Human cyclin-dependent kinases (CDKs) direct the progression of the cell cycle and transcription. They are deregulated in tumours, and despite their involvement in the regulation of basic cellular processes, many CDKs are promising targets for cancer therapy. CDK11 is an essential gene for the growth of many malignancies; however, its primary cellular function has been obscure, and the mode-of-action of OTS964, the first CDK11 inhibitor and antiproliferative compound, has been unknown. A recent study has shown that OTS964 prevents spliceosome activation, revealing a key role of CDK11 in the regulation of pre-mRNA splicing. In light of these findings, we discuss the therapeutic potential of CDK11 in cancer.

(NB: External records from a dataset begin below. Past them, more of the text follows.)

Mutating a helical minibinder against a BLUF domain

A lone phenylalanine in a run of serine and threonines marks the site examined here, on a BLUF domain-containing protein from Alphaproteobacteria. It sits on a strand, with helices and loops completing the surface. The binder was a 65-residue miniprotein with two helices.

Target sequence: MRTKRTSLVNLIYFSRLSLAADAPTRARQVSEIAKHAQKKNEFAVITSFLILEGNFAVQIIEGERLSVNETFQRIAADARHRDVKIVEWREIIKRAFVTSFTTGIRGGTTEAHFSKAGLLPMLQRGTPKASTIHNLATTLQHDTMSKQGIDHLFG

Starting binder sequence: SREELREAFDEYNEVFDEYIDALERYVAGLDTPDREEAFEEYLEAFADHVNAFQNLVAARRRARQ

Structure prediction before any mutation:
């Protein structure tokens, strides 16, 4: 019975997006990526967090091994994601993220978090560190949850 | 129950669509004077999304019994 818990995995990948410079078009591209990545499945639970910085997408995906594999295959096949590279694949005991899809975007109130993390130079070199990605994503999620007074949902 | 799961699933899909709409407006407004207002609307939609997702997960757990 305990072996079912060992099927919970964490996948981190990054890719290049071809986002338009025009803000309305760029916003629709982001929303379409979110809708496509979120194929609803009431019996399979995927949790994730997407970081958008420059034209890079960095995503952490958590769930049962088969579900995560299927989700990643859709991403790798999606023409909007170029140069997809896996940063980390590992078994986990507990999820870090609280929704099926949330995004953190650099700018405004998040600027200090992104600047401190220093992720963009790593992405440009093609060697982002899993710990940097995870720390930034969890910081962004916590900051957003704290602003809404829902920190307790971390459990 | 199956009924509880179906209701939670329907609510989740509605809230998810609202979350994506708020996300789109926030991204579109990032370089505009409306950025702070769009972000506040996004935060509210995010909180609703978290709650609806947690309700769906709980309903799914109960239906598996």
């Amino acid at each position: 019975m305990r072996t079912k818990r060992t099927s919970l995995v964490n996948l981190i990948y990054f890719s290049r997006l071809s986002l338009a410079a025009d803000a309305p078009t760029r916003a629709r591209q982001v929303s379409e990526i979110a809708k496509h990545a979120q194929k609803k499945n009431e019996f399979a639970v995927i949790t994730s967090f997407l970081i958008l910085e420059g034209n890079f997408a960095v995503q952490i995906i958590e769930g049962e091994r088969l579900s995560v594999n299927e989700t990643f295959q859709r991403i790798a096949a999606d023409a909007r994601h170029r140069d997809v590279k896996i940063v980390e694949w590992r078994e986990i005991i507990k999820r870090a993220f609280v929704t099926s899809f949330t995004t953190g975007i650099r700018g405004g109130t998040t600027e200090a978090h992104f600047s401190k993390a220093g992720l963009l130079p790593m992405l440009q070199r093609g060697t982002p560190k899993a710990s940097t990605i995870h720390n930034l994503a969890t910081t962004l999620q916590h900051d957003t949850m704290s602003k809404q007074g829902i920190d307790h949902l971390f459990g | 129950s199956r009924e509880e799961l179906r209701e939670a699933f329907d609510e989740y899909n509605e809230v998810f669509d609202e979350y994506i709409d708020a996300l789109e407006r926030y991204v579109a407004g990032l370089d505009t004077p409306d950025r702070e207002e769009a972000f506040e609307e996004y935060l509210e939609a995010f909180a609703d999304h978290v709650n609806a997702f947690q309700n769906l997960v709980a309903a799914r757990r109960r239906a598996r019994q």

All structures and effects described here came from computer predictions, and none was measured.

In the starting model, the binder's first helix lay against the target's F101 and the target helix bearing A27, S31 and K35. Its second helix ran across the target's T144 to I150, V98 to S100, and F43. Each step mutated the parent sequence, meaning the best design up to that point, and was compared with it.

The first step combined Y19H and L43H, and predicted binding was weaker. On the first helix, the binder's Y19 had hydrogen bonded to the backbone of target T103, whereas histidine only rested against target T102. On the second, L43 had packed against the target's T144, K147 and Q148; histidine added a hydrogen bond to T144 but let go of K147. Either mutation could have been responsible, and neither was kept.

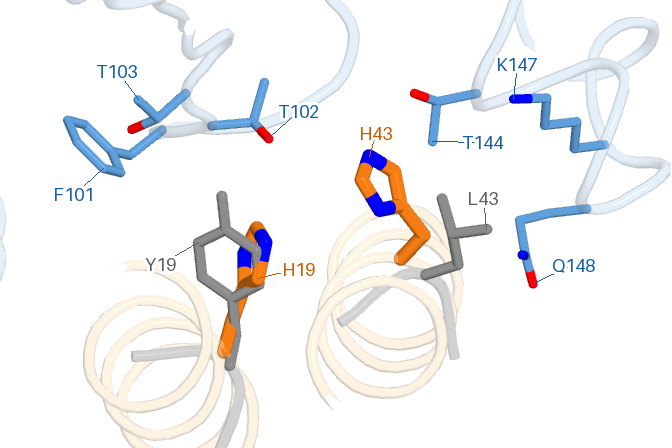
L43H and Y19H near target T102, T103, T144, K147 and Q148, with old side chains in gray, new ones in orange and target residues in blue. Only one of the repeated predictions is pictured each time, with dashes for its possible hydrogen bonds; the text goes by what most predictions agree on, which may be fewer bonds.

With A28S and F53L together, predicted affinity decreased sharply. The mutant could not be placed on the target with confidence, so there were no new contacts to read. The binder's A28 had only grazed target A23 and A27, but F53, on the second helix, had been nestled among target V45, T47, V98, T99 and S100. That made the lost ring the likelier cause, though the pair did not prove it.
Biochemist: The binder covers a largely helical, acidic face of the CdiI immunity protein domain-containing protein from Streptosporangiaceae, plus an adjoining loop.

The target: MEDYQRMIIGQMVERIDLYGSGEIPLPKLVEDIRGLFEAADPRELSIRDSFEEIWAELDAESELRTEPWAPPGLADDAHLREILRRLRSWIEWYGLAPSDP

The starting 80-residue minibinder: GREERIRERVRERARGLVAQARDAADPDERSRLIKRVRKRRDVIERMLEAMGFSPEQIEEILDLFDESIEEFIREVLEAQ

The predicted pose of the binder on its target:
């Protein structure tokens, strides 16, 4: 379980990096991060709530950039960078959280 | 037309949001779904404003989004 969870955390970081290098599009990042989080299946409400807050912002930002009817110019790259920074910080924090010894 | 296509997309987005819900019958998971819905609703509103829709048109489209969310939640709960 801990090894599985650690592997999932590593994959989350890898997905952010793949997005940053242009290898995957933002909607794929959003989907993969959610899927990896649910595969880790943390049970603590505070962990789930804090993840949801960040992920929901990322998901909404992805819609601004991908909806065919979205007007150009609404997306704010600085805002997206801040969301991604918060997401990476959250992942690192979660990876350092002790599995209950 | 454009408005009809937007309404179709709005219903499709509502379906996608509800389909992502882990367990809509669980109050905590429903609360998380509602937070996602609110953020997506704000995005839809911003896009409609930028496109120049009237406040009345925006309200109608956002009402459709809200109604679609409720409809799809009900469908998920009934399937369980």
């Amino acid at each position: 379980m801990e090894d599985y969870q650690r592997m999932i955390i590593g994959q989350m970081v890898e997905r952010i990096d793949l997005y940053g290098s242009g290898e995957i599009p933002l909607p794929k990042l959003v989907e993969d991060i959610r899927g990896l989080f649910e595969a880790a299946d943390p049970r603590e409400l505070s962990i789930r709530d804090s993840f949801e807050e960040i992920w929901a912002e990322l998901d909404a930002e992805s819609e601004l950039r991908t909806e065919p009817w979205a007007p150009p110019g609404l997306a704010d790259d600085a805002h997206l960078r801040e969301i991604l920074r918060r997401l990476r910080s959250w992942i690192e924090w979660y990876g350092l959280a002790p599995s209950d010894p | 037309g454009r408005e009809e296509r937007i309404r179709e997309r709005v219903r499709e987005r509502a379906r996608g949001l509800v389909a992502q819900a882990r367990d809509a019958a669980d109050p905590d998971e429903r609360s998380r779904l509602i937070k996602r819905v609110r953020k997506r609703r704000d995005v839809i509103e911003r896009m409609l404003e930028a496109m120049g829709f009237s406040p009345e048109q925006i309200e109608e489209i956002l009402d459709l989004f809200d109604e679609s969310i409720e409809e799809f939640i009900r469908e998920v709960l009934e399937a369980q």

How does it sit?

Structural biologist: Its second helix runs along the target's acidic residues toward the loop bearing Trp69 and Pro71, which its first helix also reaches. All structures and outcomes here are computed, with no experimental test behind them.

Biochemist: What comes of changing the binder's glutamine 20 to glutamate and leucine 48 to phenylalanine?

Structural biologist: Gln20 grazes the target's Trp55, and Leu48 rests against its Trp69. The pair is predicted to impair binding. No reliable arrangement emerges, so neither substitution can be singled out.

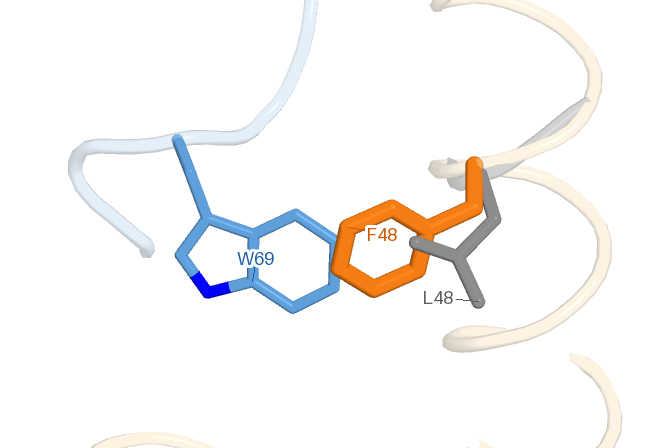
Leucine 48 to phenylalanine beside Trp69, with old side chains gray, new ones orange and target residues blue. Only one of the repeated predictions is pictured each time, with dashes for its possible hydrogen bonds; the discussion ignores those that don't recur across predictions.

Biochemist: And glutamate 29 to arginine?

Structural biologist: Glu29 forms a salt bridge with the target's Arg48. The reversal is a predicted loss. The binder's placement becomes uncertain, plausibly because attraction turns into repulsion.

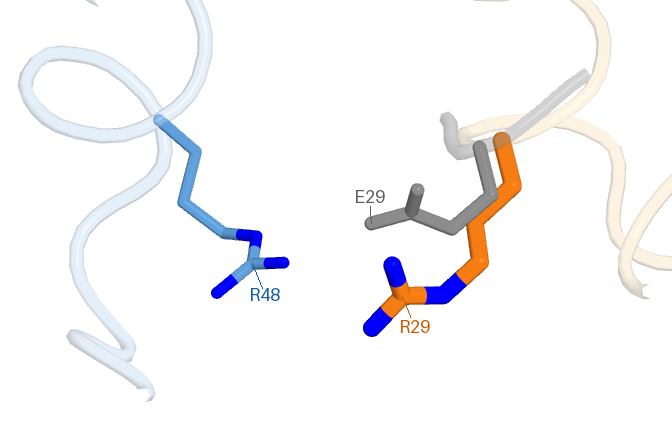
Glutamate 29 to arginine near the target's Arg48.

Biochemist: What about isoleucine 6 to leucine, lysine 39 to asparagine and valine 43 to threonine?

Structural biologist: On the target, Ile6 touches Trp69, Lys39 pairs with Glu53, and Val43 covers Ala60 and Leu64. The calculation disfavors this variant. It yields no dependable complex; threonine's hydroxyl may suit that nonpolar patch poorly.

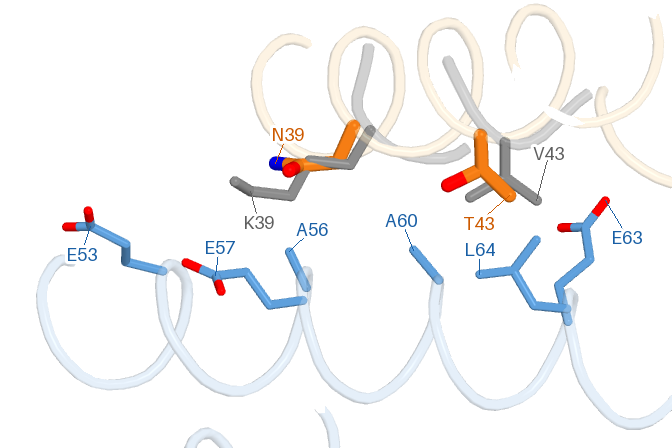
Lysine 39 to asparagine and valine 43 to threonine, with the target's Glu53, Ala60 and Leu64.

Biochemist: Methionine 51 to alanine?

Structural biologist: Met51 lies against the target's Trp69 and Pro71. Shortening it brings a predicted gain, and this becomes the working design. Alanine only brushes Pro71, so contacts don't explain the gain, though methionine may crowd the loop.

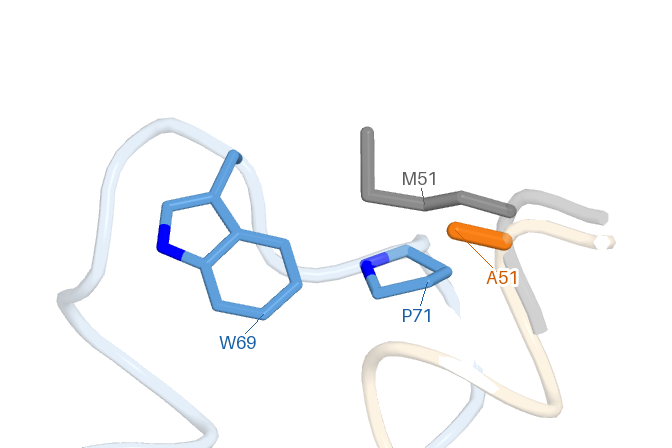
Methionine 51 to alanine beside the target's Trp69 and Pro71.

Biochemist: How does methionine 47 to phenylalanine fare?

Keywords: CDK11; OTS964; SF3B1; cancer; pladienolide B; spliceosome; splicing.

FIGURE 1

Spliceosome assembly is blocked at different stages by inhibitors of SF3B1 and CDK11. The figure represents a simplified scheme of spliceosome assembly on pre‐mRNA consisting of exon 1, exon 2, intron, 5´ and 3´ splice sites (5´SS and 3´SS) and branch point site (BPS) adenosine (A). Five small nuclear ribonucleoprotein particles (snRNPs) (colored U1, U2, U4, U5 and U6 circles), each consisting of several proteins and respective snRNAs, dynamically assemble into various spliceosome complexes. Only spliceosome complexes A, B and B^act are depicted, complexes E, B*, C, C* are omitted for simplicity. SF3B1, a core subunit of U2 snRNP, consists of the structured C‐terminal HEAT‐repeat domain (red oval) and the N‐terminal intrinsically disordered threonine‐rich domain (red wavy lane). The HEAT‐repeat domain recognizes branch point site adenosine in the pre‐mRNA in the A complex; this interaction is inhibited by the indicated groups of drugs resulting in blockage of the spliceosome assembly before the formation of the A complex. The threonine‐rich domain is phosphorylated (P) by CDK11 (yellow oval) during the spliceosome transition from the B to B^act complex, and the hyperphosphorylated SF3B1 associates with U5 and U6 snRNAs (not shown) within the U5 and U6 snRNPs (violet and green circle, respectively) in the B^act complex. The CDK11 inhibitor OTS964 inhibits the phosphorylation of SF3B1 and blocks spliceosome assembly at the B complex stage. CDK11 binds to SF3B1, but it is not known to which spliceosome complex CDK11 is recruited to and released from.